Source material

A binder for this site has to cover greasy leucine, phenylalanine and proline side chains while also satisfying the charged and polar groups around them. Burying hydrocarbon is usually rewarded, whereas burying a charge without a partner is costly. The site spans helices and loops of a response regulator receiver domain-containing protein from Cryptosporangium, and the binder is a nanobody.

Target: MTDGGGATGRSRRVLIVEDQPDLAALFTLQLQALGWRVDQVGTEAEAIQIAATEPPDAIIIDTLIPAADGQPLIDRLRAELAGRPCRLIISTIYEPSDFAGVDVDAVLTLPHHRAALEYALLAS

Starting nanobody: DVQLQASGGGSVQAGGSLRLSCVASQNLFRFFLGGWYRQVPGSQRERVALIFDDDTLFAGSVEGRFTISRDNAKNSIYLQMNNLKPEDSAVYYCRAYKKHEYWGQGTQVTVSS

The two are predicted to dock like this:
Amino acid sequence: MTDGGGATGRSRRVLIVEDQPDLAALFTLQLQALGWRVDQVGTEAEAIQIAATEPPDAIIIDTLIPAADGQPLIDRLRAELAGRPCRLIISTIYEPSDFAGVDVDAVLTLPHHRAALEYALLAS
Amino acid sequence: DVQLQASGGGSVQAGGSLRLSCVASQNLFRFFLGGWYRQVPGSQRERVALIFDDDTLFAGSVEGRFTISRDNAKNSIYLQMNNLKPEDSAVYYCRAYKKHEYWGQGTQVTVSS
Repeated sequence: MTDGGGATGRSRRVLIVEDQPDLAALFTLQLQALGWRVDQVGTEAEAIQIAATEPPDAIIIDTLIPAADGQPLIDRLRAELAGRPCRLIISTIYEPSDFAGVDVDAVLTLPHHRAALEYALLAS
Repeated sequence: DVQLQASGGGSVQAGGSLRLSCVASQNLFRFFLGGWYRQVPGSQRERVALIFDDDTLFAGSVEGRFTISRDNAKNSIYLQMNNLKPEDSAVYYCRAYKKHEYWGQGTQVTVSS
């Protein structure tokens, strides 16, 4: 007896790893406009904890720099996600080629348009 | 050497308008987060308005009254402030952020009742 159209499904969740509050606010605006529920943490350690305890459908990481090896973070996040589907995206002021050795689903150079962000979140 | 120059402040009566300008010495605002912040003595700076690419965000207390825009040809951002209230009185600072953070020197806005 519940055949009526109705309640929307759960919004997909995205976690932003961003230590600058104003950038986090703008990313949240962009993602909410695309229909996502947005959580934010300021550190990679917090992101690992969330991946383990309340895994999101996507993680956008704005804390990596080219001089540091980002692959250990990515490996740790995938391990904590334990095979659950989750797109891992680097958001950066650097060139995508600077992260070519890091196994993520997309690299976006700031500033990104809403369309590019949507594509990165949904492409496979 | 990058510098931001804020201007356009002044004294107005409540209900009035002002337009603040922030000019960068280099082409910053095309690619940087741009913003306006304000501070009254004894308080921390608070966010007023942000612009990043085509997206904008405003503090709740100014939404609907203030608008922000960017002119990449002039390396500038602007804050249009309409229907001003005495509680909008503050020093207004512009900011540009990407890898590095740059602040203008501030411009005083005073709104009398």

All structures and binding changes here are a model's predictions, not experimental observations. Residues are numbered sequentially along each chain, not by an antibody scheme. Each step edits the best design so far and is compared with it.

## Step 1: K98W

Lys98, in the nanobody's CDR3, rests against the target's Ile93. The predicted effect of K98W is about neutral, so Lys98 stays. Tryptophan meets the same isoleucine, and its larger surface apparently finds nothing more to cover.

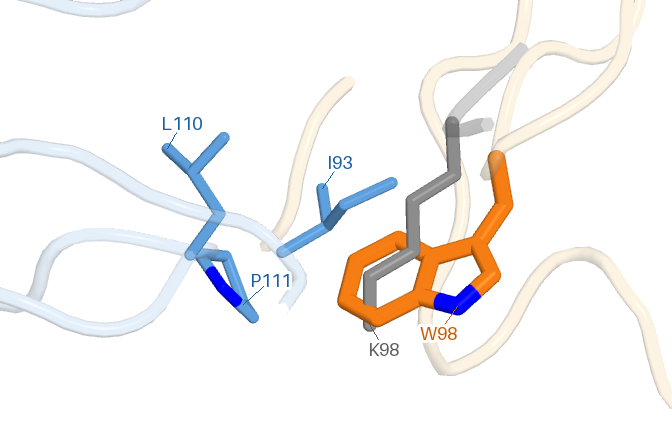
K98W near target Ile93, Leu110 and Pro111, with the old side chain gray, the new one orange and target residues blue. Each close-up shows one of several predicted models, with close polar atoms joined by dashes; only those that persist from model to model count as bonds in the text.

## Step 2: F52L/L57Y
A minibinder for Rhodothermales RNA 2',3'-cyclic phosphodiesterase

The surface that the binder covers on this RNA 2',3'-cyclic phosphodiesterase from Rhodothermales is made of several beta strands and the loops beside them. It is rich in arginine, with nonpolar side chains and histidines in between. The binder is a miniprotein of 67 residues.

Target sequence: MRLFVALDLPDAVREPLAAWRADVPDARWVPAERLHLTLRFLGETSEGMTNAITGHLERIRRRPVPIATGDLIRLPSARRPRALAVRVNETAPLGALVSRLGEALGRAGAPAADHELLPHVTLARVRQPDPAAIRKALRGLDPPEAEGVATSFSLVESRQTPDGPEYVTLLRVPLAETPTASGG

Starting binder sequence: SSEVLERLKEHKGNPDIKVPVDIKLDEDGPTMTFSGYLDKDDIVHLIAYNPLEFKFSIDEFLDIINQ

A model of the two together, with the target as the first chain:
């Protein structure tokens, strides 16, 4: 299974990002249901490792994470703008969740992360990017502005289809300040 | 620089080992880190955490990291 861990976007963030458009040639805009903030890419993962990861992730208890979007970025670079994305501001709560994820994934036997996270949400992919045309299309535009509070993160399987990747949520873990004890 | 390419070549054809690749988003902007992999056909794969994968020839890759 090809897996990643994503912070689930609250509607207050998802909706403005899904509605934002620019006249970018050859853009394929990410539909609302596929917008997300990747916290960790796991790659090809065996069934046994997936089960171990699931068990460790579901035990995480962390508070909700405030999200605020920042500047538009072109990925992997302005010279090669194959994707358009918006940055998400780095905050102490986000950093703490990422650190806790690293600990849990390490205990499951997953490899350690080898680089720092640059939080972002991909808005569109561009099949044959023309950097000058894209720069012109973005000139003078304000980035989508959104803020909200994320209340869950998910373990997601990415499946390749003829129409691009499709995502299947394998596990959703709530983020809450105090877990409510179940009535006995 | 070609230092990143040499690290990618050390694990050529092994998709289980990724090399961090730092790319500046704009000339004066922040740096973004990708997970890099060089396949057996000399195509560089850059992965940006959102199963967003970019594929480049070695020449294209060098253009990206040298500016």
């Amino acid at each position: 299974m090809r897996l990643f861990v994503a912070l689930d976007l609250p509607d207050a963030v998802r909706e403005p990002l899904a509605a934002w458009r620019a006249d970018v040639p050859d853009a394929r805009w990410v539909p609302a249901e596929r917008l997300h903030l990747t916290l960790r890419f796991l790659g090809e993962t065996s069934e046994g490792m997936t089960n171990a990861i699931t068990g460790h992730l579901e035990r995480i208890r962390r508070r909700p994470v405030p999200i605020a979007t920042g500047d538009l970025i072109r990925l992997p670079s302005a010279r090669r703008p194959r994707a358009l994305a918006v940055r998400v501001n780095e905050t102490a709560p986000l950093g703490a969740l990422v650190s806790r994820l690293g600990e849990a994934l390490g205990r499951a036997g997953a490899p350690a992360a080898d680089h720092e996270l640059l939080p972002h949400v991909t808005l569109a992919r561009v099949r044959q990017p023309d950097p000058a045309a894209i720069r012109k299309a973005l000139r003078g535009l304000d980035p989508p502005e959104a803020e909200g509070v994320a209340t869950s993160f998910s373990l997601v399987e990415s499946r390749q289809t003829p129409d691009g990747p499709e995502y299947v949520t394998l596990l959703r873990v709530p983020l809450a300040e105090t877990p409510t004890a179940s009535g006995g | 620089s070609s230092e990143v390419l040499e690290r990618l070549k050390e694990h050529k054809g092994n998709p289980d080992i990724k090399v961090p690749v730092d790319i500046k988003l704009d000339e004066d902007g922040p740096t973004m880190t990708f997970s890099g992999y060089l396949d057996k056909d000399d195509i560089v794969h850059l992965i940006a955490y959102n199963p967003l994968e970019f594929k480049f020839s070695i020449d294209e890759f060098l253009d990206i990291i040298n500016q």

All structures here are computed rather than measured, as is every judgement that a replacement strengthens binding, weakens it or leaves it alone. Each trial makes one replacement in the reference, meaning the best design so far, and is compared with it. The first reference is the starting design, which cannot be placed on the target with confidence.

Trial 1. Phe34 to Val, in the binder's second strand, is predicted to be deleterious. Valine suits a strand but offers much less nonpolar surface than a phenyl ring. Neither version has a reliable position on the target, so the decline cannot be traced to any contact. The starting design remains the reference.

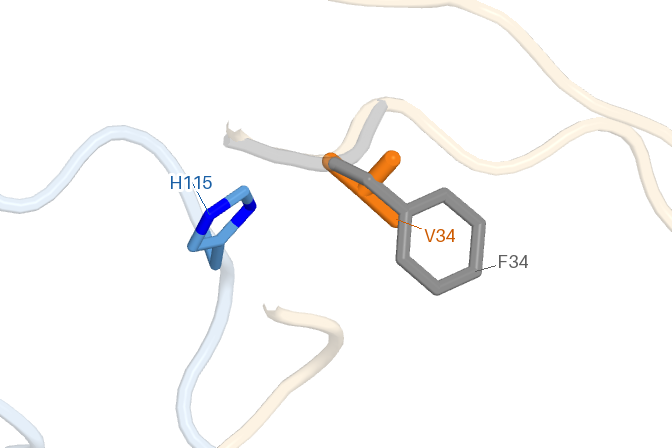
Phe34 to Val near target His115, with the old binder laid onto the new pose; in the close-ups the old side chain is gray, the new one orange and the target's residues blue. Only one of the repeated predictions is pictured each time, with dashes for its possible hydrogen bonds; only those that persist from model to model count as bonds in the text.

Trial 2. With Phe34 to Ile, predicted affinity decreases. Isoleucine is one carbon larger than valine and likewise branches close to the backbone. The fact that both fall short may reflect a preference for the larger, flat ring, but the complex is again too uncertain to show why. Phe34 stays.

Try it
Leaving out each picture, repeat exactly the lines above from the one that contains "Trial 1. Phe34" through the one that contains "Phe34 to Val near".

Your solution
Trial 1. Phe34 to Val, in the binder's second strand, is predicted to be deleterious. Valine suits a strand but offers much less nonpolar surface than a phenyl ring. Neither version has a reliable position on the target, so the decline cannot be traced to any contact. The starting design remains the reference.

Phe34 to Val near target His115, with the old binder laid onto the new pose; in the close-ups the old side chain is gray, the new one orange and the target's residues blue. Only one of the repeated predictions is pictured each time, with dashes for its possible hydrogen bonds; only those that persist from model to model count as bonds in the text.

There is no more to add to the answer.